Stored dataset items →
•••
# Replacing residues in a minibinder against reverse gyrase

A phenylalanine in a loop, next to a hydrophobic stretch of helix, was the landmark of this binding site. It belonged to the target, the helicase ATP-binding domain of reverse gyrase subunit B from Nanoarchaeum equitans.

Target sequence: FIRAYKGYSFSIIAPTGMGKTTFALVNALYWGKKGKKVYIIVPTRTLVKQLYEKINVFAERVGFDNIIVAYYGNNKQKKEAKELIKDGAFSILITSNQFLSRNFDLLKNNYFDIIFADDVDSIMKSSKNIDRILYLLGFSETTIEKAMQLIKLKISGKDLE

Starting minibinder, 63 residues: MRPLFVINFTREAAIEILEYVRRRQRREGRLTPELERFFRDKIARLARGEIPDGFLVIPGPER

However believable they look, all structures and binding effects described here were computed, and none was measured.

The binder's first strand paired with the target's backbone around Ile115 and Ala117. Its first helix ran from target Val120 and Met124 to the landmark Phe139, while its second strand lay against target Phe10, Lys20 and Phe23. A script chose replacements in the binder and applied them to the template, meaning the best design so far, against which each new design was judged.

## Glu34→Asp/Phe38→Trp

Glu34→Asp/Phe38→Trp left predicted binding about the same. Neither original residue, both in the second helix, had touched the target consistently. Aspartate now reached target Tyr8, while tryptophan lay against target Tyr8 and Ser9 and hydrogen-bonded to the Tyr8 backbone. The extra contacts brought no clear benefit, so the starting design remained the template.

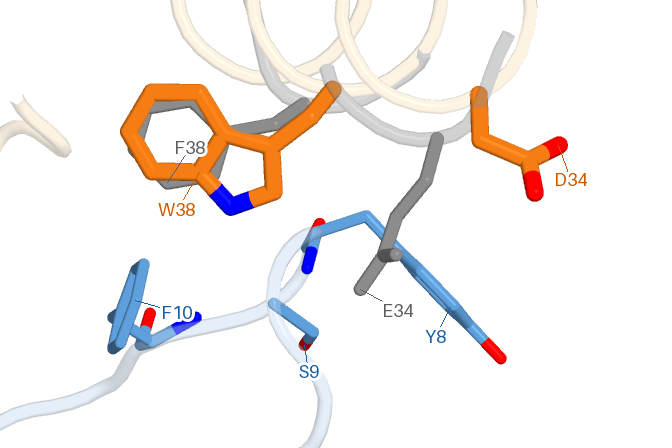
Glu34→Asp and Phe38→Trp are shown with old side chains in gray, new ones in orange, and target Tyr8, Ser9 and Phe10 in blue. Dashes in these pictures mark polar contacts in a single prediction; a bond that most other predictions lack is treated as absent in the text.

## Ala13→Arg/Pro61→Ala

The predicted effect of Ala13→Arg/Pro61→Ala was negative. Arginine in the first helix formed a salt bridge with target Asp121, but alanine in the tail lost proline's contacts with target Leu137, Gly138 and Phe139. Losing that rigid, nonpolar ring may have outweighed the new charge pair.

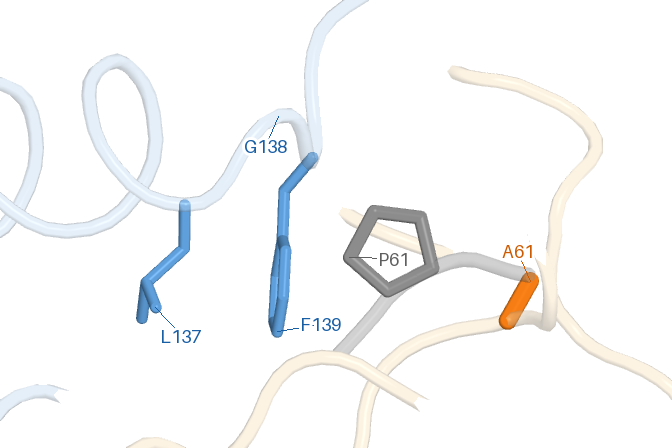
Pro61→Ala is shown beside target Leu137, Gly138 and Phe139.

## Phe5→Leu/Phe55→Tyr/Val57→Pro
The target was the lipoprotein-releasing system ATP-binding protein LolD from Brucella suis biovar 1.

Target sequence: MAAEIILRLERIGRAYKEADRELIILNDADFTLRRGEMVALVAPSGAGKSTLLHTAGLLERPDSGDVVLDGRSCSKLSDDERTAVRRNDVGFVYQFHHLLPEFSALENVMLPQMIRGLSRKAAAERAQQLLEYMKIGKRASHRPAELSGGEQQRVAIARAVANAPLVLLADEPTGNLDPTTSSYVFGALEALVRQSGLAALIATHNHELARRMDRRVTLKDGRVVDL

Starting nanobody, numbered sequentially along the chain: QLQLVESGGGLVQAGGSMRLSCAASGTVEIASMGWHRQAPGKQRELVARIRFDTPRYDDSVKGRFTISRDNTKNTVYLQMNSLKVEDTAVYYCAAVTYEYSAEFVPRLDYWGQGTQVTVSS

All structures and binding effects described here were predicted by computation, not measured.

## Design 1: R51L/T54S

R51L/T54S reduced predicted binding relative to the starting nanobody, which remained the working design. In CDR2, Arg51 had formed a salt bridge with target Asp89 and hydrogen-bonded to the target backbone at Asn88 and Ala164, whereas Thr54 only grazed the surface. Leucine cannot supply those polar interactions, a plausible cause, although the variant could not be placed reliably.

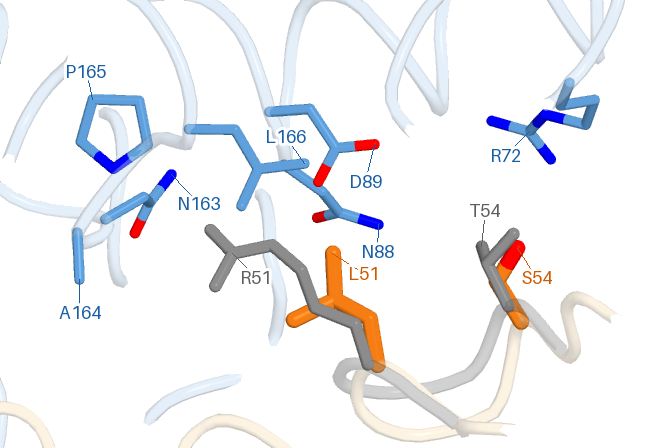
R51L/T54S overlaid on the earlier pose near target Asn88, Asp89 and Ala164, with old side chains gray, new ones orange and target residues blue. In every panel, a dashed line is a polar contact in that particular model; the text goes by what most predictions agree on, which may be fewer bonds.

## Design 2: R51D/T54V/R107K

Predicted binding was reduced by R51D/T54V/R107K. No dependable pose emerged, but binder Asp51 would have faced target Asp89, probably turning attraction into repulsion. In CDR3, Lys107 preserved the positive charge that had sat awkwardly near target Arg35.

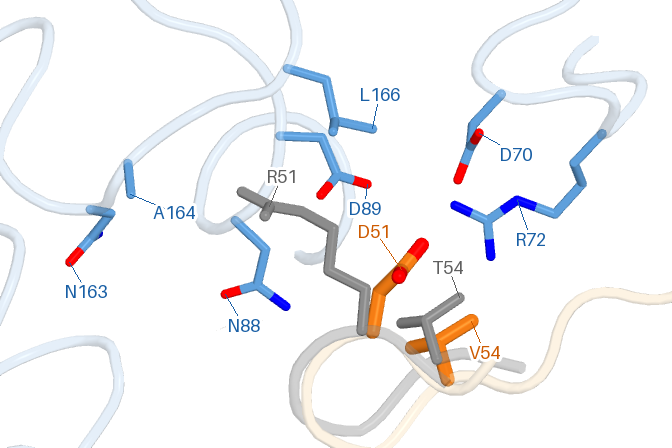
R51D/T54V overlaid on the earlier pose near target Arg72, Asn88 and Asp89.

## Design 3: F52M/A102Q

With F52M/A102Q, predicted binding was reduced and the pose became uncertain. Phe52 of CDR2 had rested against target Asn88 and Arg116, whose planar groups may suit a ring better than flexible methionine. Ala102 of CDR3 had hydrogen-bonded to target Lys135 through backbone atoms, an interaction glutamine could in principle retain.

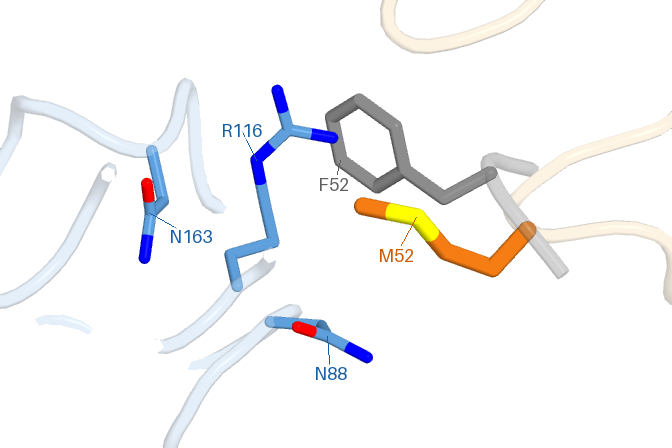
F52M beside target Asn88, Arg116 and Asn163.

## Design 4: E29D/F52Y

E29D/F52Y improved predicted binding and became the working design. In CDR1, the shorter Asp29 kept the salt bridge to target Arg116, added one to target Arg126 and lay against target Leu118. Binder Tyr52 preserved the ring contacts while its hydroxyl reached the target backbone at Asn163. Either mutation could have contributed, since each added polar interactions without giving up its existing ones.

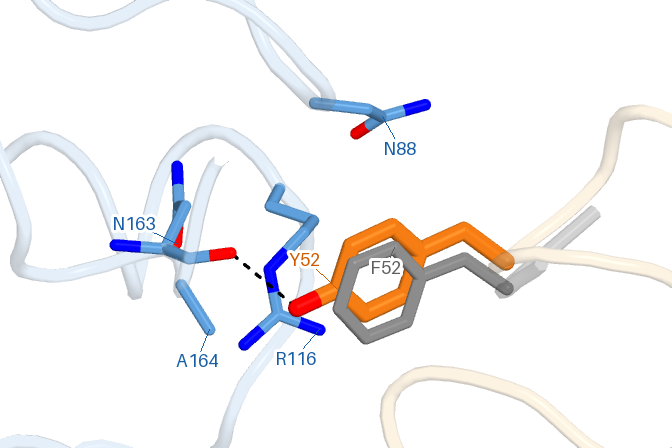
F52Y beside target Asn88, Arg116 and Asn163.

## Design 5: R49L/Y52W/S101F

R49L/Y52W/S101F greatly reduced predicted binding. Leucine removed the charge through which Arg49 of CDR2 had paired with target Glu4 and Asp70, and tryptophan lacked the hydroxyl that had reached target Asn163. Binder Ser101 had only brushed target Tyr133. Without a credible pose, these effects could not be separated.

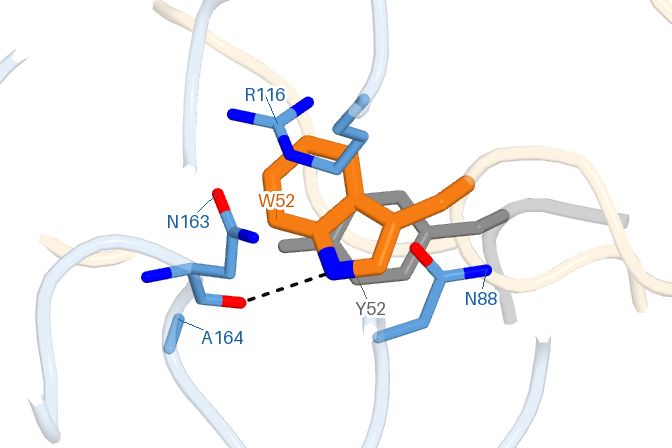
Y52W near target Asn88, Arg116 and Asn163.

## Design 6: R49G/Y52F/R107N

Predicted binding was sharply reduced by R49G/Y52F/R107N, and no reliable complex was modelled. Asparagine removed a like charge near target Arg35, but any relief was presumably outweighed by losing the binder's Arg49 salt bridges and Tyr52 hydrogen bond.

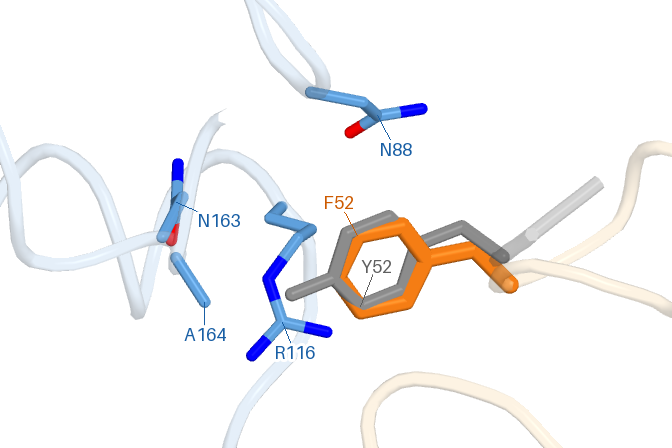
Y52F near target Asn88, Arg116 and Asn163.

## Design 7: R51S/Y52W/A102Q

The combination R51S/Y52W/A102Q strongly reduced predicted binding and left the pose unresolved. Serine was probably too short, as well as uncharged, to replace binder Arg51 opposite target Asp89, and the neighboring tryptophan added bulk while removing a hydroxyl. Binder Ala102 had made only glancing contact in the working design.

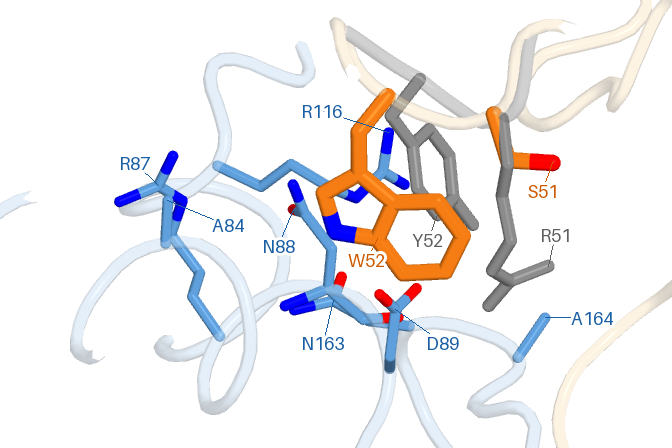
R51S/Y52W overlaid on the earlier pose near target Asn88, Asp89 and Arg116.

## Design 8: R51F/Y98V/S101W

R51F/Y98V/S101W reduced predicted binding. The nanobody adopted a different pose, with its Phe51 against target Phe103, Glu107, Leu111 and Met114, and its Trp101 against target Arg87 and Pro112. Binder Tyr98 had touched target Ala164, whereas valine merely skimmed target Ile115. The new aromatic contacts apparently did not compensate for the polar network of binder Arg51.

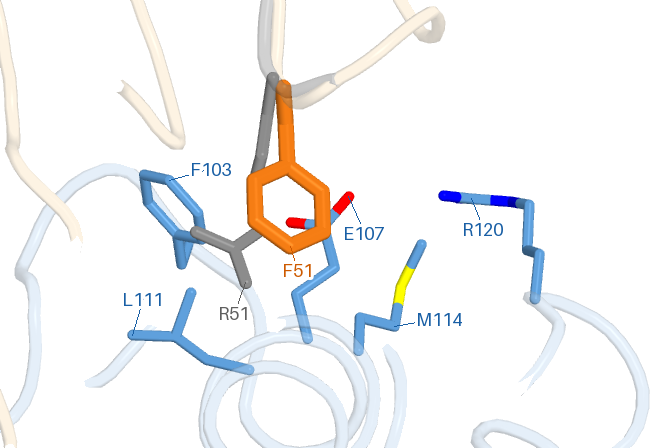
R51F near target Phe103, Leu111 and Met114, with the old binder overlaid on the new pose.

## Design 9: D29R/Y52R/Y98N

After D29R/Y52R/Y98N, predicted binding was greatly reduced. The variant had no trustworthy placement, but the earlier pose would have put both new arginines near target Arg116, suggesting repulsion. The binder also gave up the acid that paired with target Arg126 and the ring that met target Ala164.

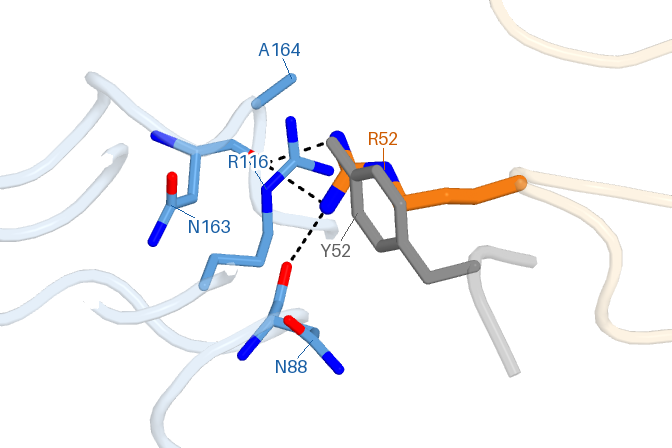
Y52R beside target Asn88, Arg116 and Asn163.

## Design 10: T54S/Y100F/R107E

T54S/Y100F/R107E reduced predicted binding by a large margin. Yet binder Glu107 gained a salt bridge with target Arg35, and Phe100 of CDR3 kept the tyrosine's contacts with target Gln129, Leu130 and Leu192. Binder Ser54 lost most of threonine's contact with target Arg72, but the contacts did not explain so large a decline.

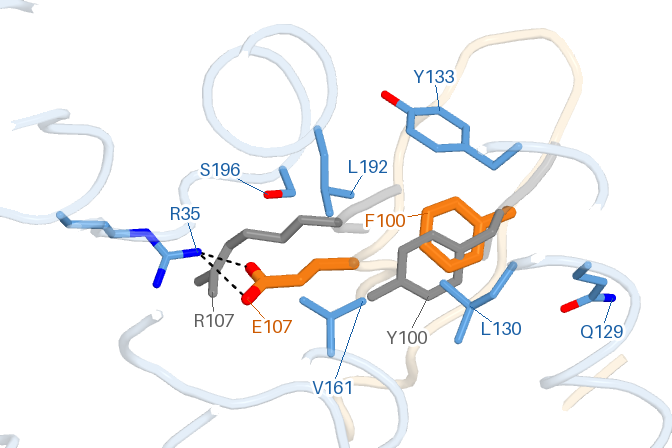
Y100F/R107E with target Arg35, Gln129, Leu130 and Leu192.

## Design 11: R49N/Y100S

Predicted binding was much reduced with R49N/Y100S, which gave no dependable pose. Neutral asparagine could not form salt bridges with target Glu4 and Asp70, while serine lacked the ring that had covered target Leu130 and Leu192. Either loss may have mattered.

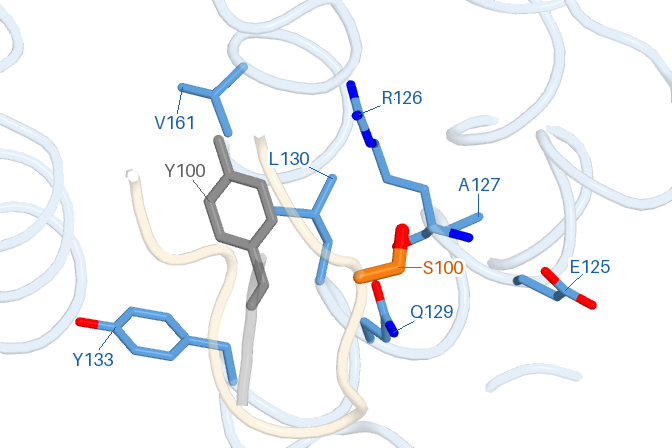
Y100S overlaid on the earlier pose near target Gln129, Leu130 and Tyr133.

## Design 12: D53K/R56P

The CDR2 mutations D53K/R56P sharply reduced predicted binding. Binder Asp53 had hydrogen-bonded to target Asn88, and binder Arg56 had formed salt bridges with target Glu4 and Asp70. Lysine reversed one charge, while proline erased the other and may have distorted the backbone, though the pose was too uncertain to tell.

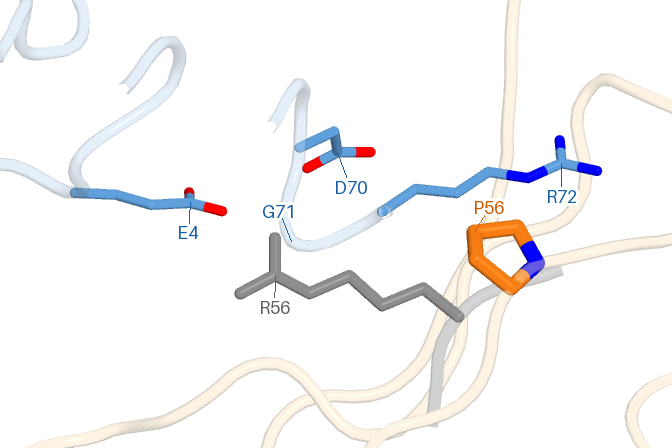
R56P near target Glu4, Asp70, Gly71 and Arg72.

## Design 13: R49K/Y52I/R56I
•••
Exercise objective → Extract the text of all the records above verbatim, excluding pictures.

Exercise result →
# Replacing residues in a minibinder against reverse gyrase

A phenylalanine in a loop, next to a hydrophobic stretch of helix, was the landmark of this binding site. It belonged to the target, the helicase ATP-binding domain of reverse gyrase subunit B from Nanoarchaeum equitans.

Target sequence: FIRAYKGYSFSIIAPTGMGKTTFALVNALYWGKKGKKVYIIVPTRTLVKQLYEKINVFAERVGFDNIIVAYYGNNKQKKEAKELIKDGAFSILITSNQFLSRNFDLLKNNYFDIIFADDVDSIMKSSKNIDRILYLLGFSETTIEKAMQLIKLKISGKDLE

Starting minibinder, 63 residues: MRPLFVINFTREAAIEILEYVRRRQRREGRLTPELERFFRDKIARLARGEIPDGFLVIPGPER

However believable they look, all structures and binding effects described here were computed, and none was measured.

The binder's first strand paired with the target's backbone around Ile115 and Ala117. Its first helix ran from target Val120 and Met124 to the landmark Phe139, while its second strand lay against target Phe10, Lys20 and Phe23. A script chose replacements in the binder and applied them to the template, meaning the best design so far, against which each new design was judged.

## Glu34→Asp/Phe38→Trp

Glu34→Asp/Phe38→Trp left predicted binding about the same. Neither original residue, both in the second helix, had touched the target consistently. Aspartate now reached target Tyr8, while tryptophan lay against target Tyr8 and Ser9 and hydrogen-bonded to the Tyr8 backbone. The extra contacts brought no clear benefit, so the starting design remained the template.

Glu34→Asp and Phe38→Trp are shown with old side chains in gray, new ones in orange, and target Tyr8, Ser9 and Phe10 in blue. Dashes in these pictures mark polar contacts in a single prediction; a bond that most other predictions lack is treated as absent in the text.

## Ala13→Arg/Pro61→Ala

The predicted effect of Ala13→Arg/Pro61→Ala was negative. Arginine in the first helix formed a salt bridge with target Asp121, but alanine in the tail lost proline's contacts with target Leu137, Gly138 and Phe139. Losing that rigid, nonpolar ring may have outweighed the new charge pair.

Pro61→Ala is shown beside target Leu137, Gly138 and Phe139.

## Phe5→Leu/Phe55→Tyr/Val57→Pro
The target was the lipoprotein-releasing system ATP-binding protein LolD from Brucella suis biovar 1.

Target sequence: MAAEIILRLERIGRAYKEADRELIILNDADFTLRRGEMVALVAPSGAGKSTLLHTAGLLERPDSGDVVLDGRSCSKLSDDERTAVRRNDVGFVYQFHHLLPEFSALENVMLPQMIRGLSRKAAAERAQQLLEYMKIGKRASHRPAELSGGEQQRVAIARAVANAPLVLLADEPTGNLDPTTSSYVFGALEALVRQSGLAALIATHNHELARRMDRRVTLKDGRVVDL

Starting nanobody, numbered sequentially along the chain: QLQLVESGGGLVQAGGSMRLSCAASGTVEIASMGWHRQAPGKQRELVARIRFDTPRYDDSVKGRFTISRDNTKNTVYLQMNSLKVEDTAVYYCAAVTYEYSAEFVPRLDYWGQGTQVTVSS

All structures and binding effects described here were predicted by computation, not measured.

## Design 1: R51L/T54S

R51L/T54S reduced predicted binding relative to the starting nanobody, which remained the working design. In CDR2, Arg51 had formed a salt bridge with target Asp89 and hydrogen-bonded to the target backbone at Asn88 and Ala164, whereas Thr54 only grazed the surface. Leucine cannot supply those polar interactions, a plausible cause, although the variant could not be placed reliably.

R51L/T54S overlaid on the earlier pose near target Asn88, Asp89 and Ala164, with old side chains gray, new ones orange and target residues blue. In every panel, a dashed line is a polar contact in that particular model; the text goes by what most predictions agree on, which may be fewer bonds.

## Design 2: R51D/T54V/R107K

Predicted binding was reduced by R51D/T54V/R107K. No dependable pose emerged, but binder Asp51 would have faced target Asp89, probably turning attraction into repulsion. In CDR3, Lys107 preserved the positive charge that had sat awkwardly near target Arg35.

R51D/T54V overlaid on the earlier pose near target Arg72, Asn88 and Asp89.

## Design 3: F52M/A102Q

With F52M/A102Q, predicted binding was reduced and the pose became uncertain. Phe52 of CDR2 had rested against target Asn88 and Arg116, whose planar groups may suit a ring better than flexible methionine. Ala102 of CDR3 had hydrogen-bonded to target Lys135 through backbone atoms, an interaction glutamine could in principle retain.

F52M beside target Asn88, Arg116 and Asn163.

## Design 4: E29D/F52Y

E29D/F52Y improved predicted binding and became the working design. In CDR1, the shorter Asp29 kept the salt bridge to target Arg116, added one to target Arg126 and lay against target Leu118. Binder Tyr52 preserved the ring contacts while its hydroxyl reached the target backbone at Asn163. Either mutation could have contributed, since each added polar interactions without giving up its existing ones.

F52Y beside target Asn88, Arg116 and Asn163.

## Design 5: R49L/Y52W/S101F

R49L/Y52W/S101F greatly reduced predicted binding. Leucine removed the charge through which Arg49 of CDR2 had paired with target Glu4 and Asp70, and tryptophan lacked the hydroxyl that had reached target Asn163. Binder Ser101 had only brushed target Tyr133. Without a credible pose, these effects could not be separated.

Y52W near target Asn88, Arg116 and Asn163.

## Design 6: R49G/Y52F/R107N

Predicted binding was sharply reduced by R49G/Y52F/R107N, and no reliable complex was modelled. Asparagine removed a like charge near target Arg35, but any relief was presumably outweighed by losing the binder's Arg49 salt bridges and Tyr52 hydrogen bond.

Y52F near target Asn88, Arg116 and Asn163.

## Design 7: R51S/Y52W/A102Q

The combination R51S/Y52W/A102Q strongly reduced predicted binding and left the pose unresolved. Serine was probably too short, as well as uncharged, to replace binder Arg51 opposite target Asp89, and the neighboring tryptophan added bulk while removing a hydroxyl. Binder Ala102 had made only glancing contact in the working design.

R51S/Y52W overlaid on the earlier pose near target Asn88, Asp89 and Arg116.

## Design 8: R51F/Y98V/S101W

R51F/Y98V/S101W reduced predicted binding. The nanobody adopted a different pose, with its Phe51 against target Phe103, Glu107, Leu111 and Met114, and its Trp101 against target Arg87 and Pro112. Binder Tyr98 had touched target Ala164, whereas valine merely skimmed target Ile115. The new aromatic contacts apparently did not compensate for the polar network of binder Arg51.

R51F near target Phe103, Leu111 and Met114, with the old binder overlaid on the new pose.

## Design 9: D29R/Y52R/Y98N

After D29R/Y52R/Y98N, predicted binding was greatly reduced. The variant had no trustworthy placement, but the earlier pose would have put both new arginines near target Arg116, suggesting repulsion. The binder also gave up the acid that paired with target Arg126 and the ring that met target Ala164.

Y52R beside target Asn88, Arg116 and Asn163.

## Design 10: T54S/Y100F/R107E

T54S/Y100F/R107E reduced predicted binding by a large margin. Yet binder Glu107 gained a salt bridge with target Arg35, and Phe100 of CDR3 kept the tyrosine's contacts with target Gln129, Leu130 and Leu192. Binder Ser54 lost most of threonine's contact with target Arg72, but the contacts did not explain so large a decline.

Y100F/R107E with target Arg35, Gln129, Leu130 and Leu192.

## Design 11: R49N/Y100S

Predicted binding was much reduced with R49N/Y100S, which gave no dependable pose. Neutral asparagine could not form salt bridges with target Glu4 and Asp70, while serine lacked the ring that had covered target Leu130 and Leu192. Either loss may have mattered.

Y100S overlaid on the earlier pose near target Gln129, Leu130 and Tyr133.

## Design 12: D53K/R56P

The CDR2 mutations D53K/R56P sharply reduced predicted binding. Binder Asp53 had hydrogen-bonded to target Asn88, and binder Arg56 had formed salt bridges with target Glu4 and Asp70. Lysine reversed one charge, while proline erased the other and may have distorted the backbone, though the pose was too uncertain to tell.

R56P near target Glu4, Asp70, Gly71 and Arg72.

## Design 13: R49K/Y52I/R56I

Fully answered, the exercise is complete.